Voor vrouwen is het belangrijk dat zij weten dat zij geen bezit zijn. En dat ze hulp kunnen krijgen als zij zo worden behandeld. ‘Vrouwen uit die culturen kennen de Nederlandse structuren niet, weten niet dat ze hulp kunnen krijgen. Er zijn wel sleutelfiguren die de wegen hier wel kennen en hen kunnen helpen. Wij gaan als Rooie Vrouwen bijvoorbeeld ook naar de moskeeën.’ Tempels weet uit haar werkervaring dat een imam soms bemiddelt.

Signalen herkennen

Iedereen zou signalen van vrouwenmishandeling moeten leren herkennen, vindt Tempels. ‘Een onderwijzer die kindermishandeling herkende door de blauwe plekken die zij opmerkte, had niet herkend dat een collega in eenzelfde situatie zat.’

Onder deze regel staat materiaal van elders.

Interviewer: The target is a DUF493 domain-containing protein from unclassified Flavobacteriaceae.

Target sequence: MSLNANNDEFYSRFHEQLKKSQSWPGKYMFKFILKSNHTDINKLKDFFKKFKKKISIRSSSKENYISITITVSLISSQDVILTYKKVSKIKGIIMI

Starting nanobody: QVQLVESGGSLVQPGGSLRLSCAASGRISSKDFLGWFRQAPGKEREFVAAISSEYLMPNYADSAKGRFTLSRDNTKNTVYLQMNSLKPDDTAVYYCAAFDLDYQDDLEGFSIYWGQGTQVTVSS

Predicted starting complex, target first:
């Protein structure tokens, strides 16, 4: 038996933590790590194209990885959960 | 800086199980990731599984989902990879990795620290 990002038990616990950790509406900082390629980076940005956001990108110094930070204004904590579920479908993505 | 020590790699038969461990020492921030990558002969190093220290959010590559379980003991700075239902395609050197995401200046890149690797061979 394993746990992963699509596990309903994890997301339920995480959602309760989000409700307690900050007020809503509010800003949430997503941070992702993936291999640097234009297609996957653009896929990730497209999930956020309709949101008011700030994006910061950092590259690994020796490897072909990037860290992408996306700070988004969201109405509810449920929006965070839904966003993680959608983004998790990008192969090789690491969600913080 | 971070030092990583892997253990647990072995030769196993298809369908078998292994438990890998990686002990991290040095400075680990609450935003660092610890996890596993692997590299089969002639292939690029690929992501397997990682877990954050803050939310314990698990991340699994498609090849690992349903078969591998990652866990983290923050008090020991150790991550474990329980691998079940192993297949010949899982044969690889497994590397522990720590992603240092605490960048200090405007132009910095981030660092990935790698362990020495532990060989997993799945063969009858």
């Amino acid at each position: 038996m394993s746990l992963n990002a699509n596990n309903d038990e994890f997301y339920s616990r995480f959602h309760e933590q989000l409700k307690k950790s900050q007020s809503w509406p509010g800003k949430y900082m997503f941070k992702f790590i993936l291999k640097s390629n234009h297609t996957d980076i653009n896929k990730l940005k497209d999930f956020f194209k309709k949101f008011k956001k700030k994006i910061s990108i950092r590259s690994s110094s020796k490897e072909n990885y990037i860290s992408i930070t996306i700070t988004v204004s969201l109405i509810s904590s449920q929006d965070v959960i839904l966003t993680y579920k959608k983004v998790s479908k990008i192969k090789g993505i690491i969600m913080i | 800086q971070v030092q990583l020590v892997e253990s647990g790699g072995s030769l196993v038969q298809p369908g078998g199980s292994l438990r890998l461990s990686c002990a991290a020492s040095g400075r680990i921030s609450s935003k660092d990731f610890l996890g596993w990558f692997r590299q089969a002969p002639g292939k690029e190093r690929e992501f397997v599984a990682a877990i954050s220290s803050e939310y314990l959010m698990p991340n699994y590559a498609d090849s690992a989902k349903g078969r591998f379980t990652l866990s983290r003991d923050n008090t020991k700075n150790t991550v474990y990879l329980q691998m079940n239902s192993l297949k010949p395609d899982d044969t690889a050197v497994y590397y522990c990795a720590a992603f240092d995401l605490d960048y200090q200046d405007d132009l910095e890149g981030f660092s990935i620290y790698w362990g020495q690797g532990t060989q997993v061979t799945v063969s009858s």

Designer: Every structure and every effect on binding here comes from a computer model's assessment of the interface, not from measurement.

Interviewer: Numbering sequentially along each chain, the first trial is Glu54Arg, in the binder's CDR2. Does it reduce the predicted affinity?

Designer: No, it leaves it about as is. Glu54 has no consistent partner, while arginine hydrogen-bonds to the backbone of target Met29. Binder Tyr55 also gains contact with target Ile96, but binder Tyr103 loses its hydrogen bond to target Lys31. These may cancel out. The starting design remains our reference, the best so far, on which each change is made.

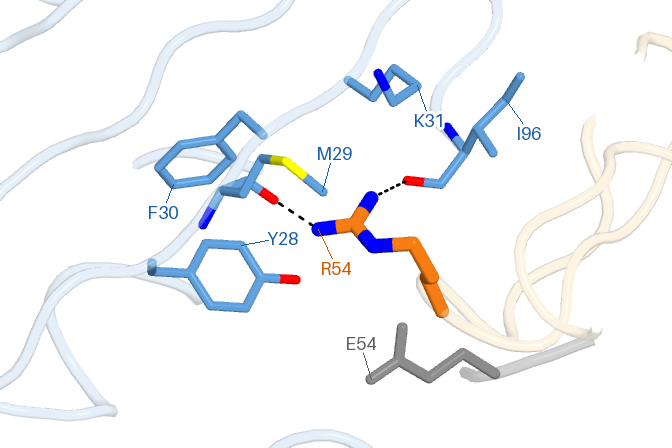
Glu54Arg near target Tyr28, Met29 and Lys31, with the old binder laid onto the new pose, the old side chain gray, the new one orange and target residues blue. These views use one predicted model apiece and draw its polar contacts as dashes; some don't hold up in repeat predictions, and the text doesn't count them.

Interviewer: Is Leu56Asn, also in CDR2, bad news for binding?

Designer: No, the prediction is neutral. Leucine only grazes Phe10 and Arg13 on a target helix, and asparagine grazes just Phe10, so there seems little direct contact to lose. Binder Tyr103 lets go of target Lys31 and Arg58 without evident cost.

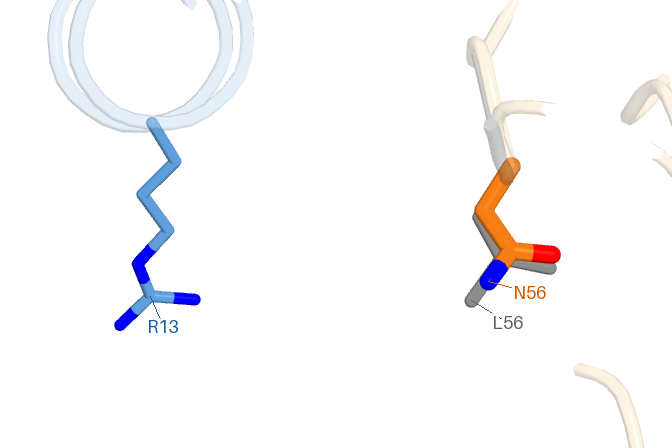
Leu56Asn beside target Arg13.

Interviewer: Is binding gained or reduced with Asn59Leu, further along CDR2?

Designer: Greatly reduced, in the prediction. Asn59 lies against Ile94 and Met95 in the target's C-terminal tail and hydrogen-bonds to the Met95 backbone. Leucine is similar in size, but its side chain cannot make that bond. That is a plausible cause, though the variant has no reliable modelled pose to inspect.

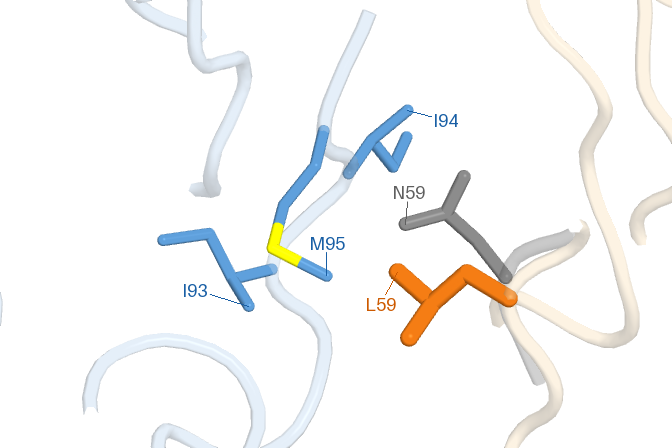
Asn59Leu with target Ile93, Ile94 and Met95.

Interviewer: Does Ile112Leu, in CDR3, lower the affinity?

Gendergelijkheid en signaalherkenning kunnen in een vak als maatschappijleer passen, oppert Tempels.

Signaalherkenning en gendergelijkheid opnemen in een vak als maatschappijleer is geen gek idee als je de factsheet Gendernormen en geweld onder jongeren uit 2020 van Atria en Rutgers bekijkt. Daaruit blijkt dat 13 procent van een groep jongens van mening is dat het slaan van zijn vriendin soms ‘noodzakelijk’ is om ‘respect af te dwingen’. Vier procent van de bevraagde meisjes is het daarmee eens, schrijft kennisinstituut Atria op haar website.

Tempels vindt het ook belangrijk dat de gemeente alle informatie op het gebied van preventie over het voetlicht brengt.

Ingrijpen

Wanneer het gaat om ingrijpen wijst Tempels op de bestuurlijke maatregelen die een burgemeester kan nemen. ‘Denk aan gebiedsverboden, een gedragsaanwijzing zoals een contactverbod en locatieverbod vanuit een tijdelijk huisverbod eventueel verlengen, tot aan de strafzaak.’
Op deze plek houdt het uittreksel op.